Tuesday, 25 November 2014
Film review: Paddington (PG)
Paddington
(PG) 95mins
★★★★★
Clear the decks, grab the children, make a note - there's a new tradition elbowing its way into Christmas schedules.
Surely Paddington will become a festive favourite alongside those two other London flicks from which it - loosely - draws thematic inspiration - Mary Poppins and Oliver!.
Although the Christmas link is nominal, there is plenty of snow in this gorgeous super-saturated hyper-real London wherein the eponymous bear finds his feet and his family after he stows away from Darkest Peru.
Director Paul King, given the task of translating the much-loved bear from book to silver screen, has taken not only the mechanics of the story but the magic too.

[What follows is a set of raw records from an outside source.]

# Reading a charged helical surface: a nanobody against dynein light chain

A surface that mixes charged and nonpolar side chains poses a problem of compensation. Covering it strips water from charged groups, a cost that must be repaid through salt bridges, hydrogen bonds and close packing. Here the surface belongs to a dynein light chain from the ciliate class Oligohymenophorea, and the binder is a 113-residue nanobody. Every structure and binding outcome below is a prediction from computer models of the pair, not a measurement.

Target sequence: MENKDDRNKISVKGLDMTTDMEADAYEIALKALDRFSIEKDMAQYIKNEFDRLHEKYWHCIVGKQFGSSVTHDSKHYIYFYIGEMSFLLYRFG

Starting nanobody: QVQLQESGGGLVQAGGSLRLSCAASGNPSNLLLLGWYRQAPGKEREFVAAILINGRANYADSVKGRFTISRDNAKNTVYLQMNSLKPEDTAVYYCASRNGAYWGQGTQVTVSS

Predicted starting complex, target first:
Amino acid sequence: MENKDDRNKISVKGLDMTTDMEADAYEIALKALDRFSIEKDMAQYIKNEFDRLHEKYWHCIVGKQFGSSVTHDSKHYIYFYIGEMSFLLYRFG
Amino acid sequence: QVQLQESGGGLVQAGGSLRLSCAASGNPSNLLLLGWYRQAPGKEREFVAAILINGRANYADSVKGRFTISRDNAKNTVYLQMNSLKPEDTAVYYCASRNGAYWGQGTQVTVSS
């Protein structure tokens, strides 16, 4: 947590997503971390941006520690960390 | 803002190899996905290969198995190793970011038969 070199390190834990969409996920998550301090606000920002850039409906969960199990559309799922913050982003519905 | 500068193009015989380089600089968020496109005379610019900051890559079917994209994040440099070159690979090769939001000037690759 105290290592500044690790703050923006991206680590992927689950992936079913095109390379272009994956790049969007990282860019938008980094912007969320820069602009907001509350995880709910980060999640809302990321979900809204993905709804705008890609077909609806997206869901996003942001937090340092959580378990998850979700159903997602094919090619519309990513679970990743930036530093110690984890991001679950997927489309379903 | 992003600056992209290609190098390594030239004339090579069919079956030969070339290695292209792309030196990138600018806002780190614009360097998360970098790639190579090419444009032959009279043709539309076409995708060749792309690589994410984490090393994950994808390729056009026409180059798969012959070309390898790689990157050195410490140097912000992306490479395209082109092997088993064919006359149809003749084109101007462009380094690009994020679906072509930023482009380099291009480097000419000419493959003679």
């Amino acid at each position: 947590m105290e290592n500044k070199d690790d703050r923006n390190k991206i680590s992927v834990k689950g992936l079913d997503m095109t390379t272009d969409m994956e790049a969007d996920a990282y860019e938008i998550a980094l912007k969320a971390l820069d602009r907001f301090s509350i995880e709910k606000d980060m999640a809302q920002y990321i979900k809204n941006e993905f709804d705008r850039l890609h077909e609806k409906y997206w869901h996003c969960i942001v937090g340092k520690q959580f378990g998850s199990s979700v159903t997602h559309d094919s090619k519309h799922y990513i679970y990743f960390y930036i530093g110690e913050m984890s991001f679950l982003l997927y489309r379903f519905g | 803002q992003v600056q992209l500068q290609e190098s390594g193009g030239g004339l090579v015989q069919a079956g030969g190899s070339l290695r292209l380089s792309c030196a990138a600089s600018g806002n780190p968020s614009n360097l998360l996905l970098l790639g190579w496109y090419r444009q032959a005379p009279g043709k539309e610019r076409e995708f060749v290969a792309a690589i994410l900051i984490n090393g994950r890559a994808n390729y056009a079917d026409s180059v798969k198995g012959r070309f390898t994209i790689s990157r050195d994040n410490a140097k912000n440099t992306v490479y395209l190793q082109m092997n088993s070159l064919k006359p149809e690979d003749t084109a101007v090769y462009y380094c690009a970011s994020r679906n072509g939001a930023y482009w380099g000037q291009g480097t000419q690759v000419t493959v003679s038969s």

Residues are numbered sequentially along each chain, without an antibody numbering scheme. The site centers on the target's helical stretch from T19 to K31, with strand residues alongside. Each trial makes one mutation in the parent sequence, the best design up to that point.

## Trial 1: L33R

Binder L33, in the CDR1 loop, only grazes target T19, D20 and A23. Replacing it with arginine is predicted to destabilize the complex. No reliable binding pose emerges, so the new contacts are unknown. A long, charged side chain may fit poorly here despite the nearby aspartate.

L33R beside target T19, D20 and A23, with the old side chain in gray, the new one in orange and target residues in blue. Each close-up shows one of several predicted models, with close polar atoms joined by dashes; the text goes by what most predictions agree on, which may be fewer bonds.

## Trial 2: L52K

After audiences received a cynical mauling from those ghastly re-booted Mutant Turtles, there was good reason for trepidation. Would Paddington be too knowing? Too modern? Too bolshy? Too annoying?
The answer is "no" to all of these. This Paddington hits the spot. From the moving sequences in Peru at the beginning to Mr Gruber's gadget-filled antiques shop and on to the performances of Hugh Bonneville and Sally Hawkins as Mr and Mrs Brown, this is an unending treat - charming, moving and very, very funny.
The marmalade-munching duffel-coated newcomer (voiced by Ben Whishaw) finds himself at the station with a Please Look After This Bear, Thank You label around his neck after leaving Aunt Lucy back in the old country.
But the capital appears not to be the welcoming city that he had been told about by the mystery jungle explorer who first introduced the bear family to the joys of the famous orange spread.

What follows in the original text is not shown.